Unit 1

WP1: Environmental Genetics – Genomics 

Increased anthropogenic pressures and the climate crisis have brought about major and worrying changes in the functioning of marine ecosystems and the services they provide. Therefore, the highest quality and current production of knowledge regarding the complexity of these systems is considered imperative. The present project responds to this need by improving a holistic approach to the study and interpretation of marine biodiversity in three guidelines. The first concerns the climate crisis following direct anthropogenic interventions (such as the Suez Canal, 1869), which favored the invasion of Red Sea species into the Mediterranean (Lesbian migration) and the shift in the balance of ecosystems. The approach is done by applying population and comparative genomic methods.
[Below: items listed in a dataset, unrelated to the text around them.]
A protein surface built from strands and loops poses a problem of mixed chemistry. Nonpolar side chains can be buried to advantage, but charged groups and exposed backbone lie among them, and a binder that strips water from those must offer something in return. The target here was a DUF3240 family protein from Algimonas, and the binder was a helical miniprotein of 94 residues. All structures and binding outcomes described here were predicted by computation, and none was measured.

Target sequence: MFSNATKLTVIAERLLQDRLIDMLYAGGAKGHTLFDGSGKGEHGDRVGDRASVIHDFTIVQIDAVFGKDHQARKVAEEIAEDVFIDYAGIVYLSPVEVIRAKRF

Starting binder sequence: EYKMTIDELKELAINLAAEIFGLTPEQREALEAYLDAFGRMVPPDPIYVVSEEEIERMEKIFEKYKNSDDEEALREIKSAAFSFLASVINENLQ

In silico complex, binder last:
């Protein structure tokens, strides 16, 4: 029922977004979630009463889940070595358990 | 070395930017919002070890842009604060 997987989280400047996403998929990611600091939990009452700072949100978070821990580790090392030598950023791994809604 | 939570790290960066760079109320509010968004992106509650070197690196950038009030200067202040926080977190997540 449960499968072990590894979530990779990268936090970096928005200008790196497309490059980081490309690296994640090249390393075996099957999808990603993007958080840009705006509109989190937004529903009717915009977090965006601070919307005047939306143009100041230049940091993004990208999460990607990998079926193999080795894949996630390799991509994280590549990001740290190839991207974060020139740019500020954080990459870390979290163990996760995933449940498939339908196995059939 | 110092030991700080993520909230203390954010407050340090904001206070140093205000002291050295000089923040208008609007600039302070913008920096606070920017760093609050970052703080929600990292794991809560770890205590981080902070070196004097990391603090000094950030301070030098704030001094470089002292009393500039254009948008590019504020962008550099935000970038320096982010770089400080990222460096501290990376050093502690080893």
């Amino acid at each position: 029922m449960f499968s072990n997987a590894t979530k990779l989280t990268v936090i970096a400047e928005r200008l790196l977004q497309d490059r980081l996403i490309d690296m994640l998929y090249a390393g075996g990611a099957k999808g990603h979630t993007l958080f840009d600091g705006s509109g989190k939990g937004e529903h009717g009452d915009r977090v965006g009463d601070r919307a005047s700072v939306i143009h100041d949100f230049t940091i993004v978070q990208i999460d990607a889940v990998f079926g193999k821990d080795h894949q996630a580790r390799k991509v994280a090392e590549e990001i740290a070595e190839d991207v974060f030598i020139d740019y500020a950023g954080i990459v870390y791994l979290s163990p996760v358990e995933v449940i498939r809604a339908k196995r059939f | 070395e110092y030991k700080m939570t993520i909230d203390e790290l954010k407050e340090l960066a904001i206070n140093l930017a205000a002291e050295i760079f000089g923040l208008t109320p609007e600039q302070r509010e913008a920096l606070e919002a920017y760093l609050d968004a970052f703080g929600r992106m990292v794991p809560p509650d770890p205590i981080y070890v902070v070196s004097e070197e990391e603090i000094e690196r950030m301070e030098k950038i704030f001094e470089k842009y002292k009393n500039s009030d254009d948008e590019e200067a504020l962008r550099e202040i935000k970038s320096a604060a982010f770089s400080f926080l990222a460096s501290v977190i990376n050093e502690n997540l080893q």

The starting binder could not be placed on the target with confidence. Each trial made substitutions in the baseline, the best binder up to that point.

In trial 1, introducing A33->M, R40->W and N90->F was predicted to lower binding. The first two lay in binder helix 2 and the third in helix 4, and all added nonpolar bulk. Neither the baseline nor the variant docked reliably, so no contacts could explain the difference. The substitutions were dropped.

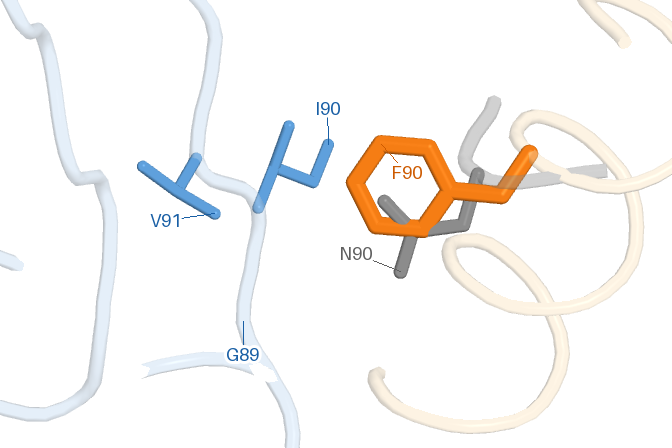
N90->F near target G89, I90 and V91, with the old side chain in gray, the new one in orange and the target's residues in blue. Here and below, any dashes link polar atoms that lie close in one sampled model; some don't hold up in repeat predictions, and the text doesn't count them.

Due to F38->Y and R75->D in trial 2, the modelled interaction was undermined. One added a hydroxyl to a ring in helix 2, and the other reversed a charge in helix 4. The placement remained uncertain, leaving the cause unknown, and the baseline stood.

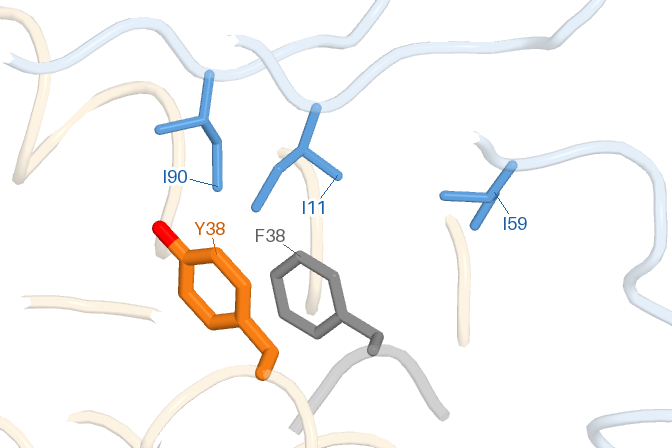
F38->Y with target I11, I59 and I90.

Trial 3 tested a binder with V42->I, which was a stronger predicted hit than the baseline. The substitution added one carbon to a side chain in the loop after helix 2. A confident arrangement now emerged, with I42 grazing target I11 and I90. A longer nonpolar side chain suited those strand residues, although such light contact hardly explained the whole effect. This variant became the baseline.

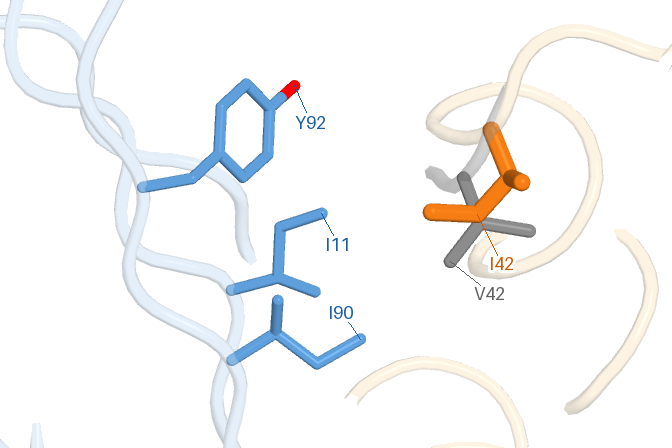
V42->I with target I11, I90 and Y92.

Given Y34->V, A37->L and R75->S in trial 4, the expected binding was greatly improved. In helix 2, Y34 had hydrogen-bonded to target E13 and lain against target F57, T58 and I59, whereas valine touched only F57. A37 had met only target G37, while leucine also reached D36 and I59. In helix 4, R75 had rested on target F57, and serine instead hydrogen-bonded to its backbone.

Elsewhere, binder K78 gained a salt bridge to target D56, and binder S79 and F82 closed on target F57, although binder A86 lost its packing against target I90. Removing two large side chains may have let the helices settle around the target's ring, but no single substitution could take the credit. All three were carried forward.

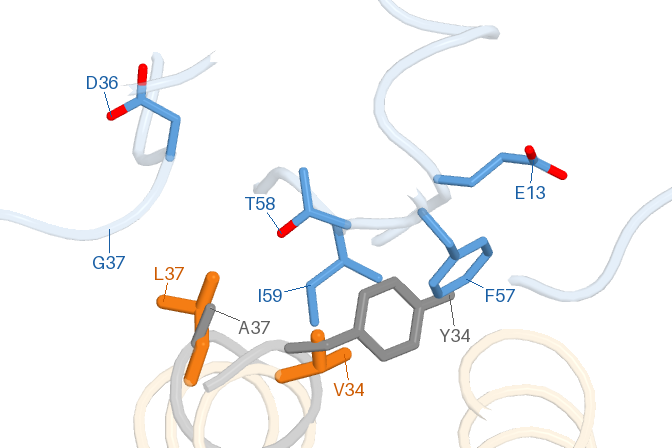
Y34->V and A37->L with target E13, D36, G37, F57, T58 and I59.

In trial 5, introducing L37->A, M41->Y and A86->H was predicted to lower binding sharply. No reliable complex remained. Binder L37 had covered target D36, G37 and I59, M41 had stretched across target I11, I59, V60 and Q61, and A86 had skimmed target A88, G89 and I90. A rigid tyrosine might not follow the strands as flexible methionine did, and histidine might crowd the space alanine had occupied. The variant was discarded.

The second concerns the effects of the climate crisis on marker organisms (marine mollusks) which are investigated in both natural and experimental conditions with short-term and long-term response methods (micro-tomography methods, epigenetic mechanisms and genomic landscape respectively). The third concerns the improvement of the access to the benthic dividing layer of the continental shelf with new sampling methods. At the same time, the use of both classical and genomic methods (DNA barcoding / metabarcoding) for the study of biodiversity and the investigation of natural and biogeochemical parameters, give a more comprehensive approach to the interaction of the depth through the water-separating surface.

Objectives of subsection 1.1 (WP1.1)

  •       The study at the genome level of lesbian immigrants to understand the evolutionary processes that take place during the invasion.
  •       The study at the level of the genome of the Seriola dumerilli, one of the new fish farming fish with rapid growth and the creation of a database available for future applications of genetic improvement of the species.

 

Objectives of subsection 1.2 (WP1.2)

  •       Comparative morphology with the use of micro-CT limestone structures in marine molluscs after subjecting them to different experimental conditions (reduced pH and increased temperature), according to the climate change scenarios.
  •   Investigation of the epigenemic effect of small or microRNAs in individuals of a species of marine mollusk that have undergone temperature and pH changes.
  •   Study of the genomics of the marine landscape of a species of marine mollusk, with the correlation of genomic patterns with environmental parameters and a description of the degree of communication (regions) between regions, the parameters that affect it and the adaptability of populations to change.

 

Objectives of subsection 1.3 (WP1.3)

  •       The investigation of the diversity of the benthic separating layer of the continental shelf of the Gulf of Heraklion using a new method of benthic sampling with the conversion of a hyperbolic sleigh in order to simulate the “natural” resuscitation of organic and surface components. The assessment of diversity will be done using classical methods of taxonomy and study of biocommunities and with modern genomic techniques, while at the same time the changes of physical and biogeochemical parameters will be studied.